**EXERCISE PROMPT**: From the line that contains "Binder changes I34F" to the last line of the data below, transcribe every line exactly. Do not include the pictures.

**THE DATA**:
========
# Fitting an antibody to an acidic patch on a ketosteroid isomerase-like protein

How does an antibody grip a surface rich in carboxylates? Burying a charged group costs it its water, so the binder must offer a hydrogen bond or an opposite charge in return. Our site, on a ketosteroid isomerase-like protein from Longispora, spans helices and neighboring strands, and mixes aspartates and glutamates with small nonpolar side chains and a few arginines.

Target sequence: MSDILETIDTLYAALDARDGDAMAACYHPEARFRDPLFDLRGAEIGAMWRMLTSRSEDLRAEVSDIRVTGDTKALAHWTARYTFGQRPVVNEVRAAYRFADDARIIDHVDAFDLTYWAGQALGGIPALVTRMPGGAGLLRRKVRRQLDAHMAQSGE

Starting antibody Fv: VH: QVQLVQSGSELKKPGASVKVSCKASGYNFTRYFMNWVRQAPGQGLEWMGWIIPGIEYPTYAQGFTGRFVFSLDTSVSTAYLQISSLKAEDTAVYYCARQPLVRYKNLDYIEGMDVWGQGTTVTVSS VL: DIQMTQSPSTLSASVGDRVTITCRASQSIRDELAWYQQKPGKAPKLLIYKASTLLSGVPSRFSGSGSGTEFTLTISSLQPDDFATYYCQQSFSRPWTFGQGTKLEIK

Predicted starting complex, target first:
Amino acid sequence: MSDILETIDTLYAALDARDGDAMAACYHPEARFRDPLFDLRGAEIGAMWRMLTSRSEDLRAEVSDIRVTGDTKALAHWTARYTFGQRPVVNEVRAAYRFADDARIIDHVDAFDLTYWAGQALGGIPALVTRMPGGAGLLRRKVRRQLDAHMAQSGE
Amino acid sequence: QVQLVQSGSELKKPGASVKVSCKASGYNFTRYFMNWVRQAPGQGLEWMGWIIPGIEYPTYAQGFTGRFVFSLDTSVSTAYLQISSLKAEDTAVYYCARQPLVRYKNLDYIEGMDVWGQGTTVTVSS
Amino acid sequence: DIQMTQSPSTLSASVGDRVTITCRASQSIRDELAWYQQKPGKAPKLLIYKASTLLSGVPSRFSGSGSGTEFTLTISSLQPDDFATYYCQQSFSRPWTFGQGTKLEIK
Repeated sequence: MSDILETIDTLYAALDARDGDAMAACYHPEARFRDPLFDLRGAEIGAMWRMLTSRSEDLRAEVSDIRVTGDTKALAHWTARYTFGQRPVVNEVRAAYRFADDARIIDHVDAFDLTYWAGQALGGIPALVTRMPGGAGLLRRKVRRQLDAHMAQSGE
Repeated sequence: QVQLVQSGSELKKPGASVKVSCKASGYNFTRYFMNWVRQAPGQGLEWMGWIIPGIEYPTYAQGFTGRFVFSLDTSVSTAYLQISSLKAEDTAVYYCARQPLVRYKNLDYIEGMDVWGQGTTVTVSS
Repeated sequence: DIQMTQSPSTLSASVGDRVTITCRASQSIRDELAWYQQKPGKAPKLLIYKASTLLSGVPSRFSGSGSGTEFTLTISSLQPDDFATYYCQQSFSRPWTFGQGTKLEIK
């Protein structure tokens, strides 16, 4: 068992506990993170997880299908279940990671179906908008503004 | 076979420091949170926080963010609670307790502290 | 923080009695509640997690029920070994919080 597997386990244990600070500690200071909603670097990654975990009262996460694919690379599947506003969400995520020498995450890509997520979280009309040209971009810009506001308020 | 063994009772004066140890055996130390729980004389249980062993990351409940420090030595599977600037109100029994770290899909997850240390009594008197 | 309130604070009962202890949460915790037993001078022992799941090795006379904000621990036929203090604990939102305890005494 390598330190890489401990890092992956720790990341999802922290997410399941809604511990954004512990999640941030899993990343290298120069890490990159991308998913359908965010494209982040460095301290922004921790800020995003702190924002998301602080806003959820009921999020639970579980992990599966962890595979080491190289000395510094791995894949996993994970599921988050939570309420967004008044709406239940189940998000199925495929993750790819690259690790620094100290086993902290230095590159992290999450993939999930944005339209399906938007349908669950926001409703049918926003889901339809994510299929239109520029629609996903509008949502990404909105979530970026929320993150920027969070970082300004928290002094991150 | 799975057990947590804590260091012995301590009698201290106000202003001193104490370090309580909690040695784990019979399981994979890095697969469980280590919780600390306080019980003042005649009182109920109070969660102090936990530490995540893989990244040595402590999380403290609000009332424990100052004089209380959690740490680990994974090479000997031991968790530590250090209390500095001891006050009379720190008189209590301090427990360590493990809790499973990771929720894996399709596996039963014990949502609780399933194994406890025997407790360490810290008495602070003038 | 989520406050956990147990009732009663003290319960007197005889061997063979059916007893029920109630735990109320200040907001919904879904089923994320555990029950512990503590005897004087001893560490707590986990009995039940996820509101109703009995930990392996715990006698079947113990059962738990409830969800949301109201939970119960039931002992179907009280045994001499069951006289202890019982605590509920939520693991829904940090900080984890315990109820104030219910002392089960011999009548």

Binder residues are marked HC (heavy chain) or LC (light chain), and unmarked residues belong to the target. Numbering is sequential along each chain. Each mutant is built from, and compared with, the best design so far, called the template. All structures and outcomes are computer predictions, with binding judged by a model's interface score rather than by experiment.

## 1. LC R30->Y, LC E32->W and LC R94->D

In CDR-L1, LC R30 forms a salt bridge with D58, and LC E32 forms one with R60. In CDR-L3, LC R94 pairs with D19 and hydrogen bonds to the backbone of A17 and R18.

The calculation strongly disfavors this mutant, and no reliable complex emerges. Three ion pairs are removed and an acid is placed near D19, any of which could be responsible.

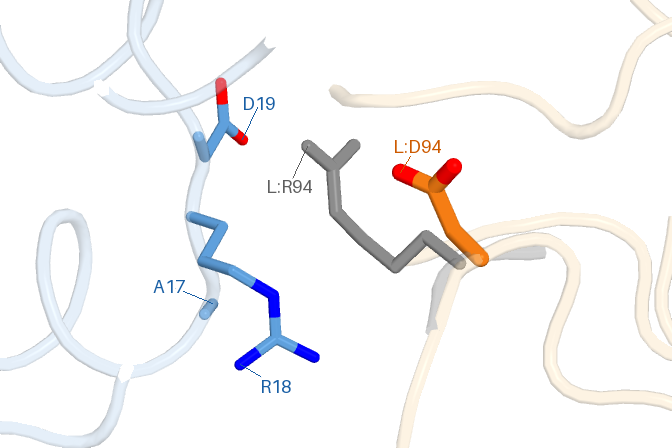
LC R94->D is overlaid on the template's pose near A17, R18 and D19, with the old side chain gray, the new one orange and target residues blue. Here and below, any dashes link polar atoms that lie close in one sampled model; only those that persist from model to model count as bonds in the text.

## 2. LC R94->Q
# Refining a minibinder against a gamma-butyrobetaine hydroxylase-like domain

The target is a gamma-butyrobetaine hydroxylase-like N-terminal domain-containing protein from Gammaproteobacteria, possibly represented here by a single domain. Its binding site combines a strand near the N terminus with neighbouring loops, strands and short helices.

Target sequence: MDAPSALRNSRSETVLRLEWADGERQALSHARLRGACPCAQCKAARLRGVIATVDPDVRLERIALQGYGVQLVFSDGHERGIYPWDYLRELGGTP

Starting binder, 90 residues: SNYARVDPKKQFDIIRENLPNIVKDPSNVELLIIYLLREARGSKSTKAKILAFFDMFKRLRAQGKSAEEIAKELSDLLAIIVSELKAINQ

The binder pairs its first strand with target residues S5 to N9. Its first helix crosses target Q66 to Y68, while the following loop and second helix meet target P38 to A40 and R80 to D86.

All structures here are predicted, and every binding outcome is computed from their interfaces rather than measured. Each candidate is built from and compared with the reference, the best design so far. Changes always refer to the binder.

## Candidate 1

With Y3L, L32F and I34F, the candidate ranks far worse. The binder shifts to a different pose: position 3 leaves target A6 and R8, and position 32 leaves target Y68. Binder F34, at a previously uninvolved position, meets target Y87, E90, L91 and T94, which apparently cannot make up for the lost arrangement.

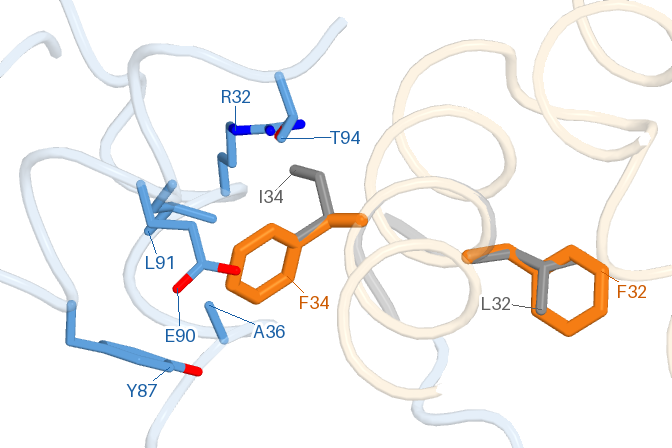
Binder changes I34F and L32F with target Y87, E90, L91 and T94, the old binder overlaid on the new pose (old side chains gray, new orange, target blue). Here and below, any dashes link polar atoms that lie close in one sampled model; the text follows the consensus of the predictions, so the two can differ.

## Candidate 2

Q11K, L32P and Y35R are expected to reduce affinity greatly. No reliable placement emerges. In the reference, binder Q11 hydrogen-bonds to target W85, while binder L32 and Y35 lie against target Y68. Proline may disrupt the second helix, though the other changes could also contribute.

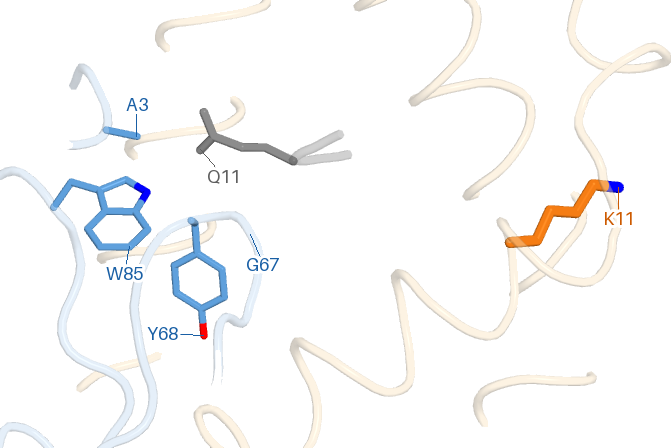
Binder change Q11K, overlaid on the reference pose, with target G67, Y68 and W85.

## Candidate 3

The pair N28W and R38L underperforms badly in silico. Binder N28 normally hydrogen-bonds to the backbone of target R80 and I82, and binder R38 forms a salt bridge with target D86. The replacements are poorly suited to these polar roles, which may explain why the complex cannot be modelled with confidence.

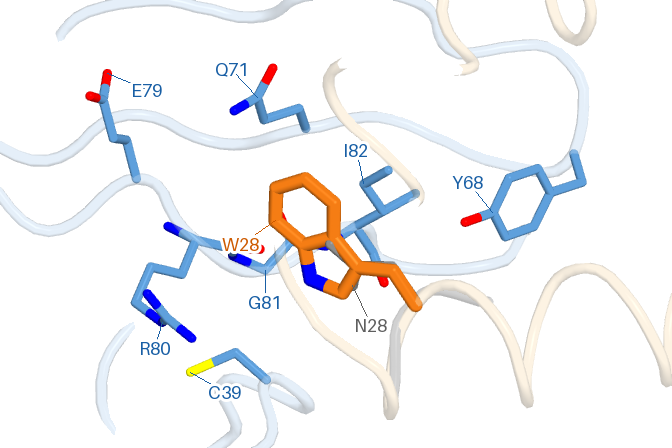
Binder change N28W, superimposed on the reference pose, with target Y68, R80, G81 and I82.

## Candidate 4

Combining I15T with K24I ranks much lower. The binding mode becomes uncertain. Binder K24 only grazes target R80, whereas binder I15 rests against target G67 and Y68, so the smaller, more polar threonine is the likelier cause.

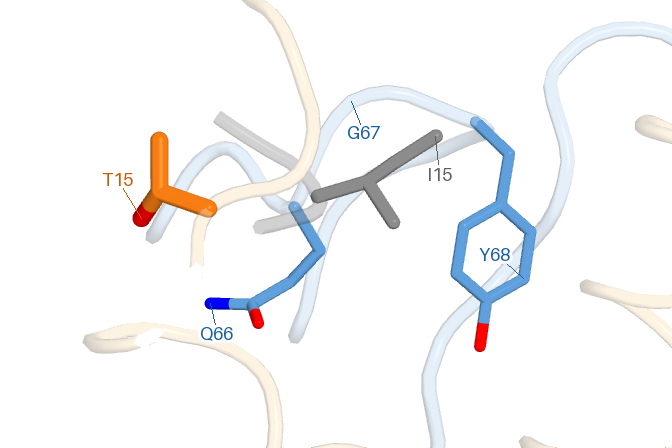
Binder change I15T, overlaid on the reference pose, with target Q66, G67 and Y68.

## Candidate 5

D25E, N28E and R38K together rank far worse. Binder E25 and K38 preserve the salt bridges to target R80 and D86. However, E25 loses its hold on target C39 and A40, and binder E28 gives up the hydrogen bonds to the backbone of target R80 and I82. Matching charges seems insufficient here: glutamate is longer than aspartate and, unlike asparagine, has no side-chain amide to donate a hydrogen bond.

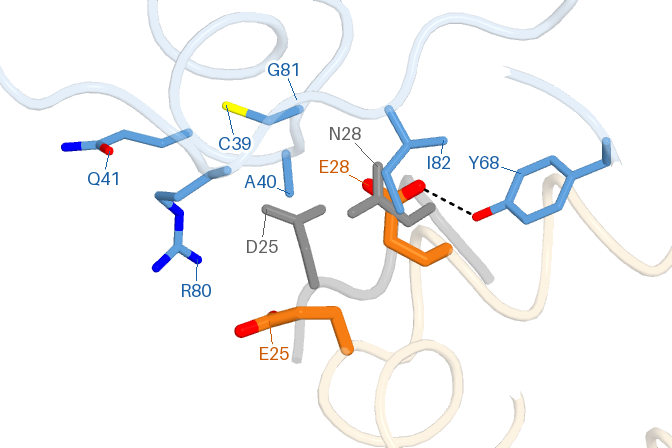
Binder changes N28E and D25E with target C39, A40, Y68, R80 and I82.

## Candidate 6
========
**SOLUTION FOR THIS EXERCISE**:
Binder changes I34F and L32F with target Y87, E90, L91 and T94, the old binder overlaid on the new pose (old side chains gray, new orange, target blue). Here and below, any dashes link polar atoms that lie close in one sampled model; the text follows the consensus of the predictions, so the two can differ.

## Candidate 2

Q11K, L32P and Y35R are expected to reduce affinity greatly. No reliable placement emerges. In the reference, binder Q11 hydrogen-bonds to target W85, while binder L32 and Y35 lie against target Y68. Proline may disrupt the second helix, though the other changes could also contribute.

Binder change Q11K, overlaid on the reference pose, with target G67, Y68 and W85.

## Candidate 3

The pair N28W and R38L underperforms badly in silico. Binder N28 normally hydrogen-bonds to the backbone of target R80 and I82, and binder R38 forms a salt bridge with target D86. The replacements are poorly suited to these polar roles, which may explain why the complex cannot be modelled with confidence.

Binder change N28W, superimposed on the reference pose, with target Y68, R80, G81 and I82.

## Candidate 4

Combining I15T with K24I ranks much lower. The binding mode becomes uncertain. Binder K24 only grazes target R80, whereas binder I15 rests against target G67 and Y68, so the smaller, more polar threonine is the likelier cause.

Binder change I15T, overlaid on the reference pose, with target Q66, G67 and Y68.

## Candidate 5

D25E, N28E and R38K together rank far worse. Binder E25 and K38 preserve the salt bridges to target R80 and D86. However, E25 loses its hold on target C39 and A40, and binder E28 gives up the hydrogen bonds to the backbone of target R80 and I82. Matching charges seems insufficient here: glutamate is longer than aspartate and, unlike asparagine, has no side-chain amide to donate a hydrogen bond.

Binder changes N28E and D25E with target C39, A40, Y68, R80 and I82.

## Candidate 6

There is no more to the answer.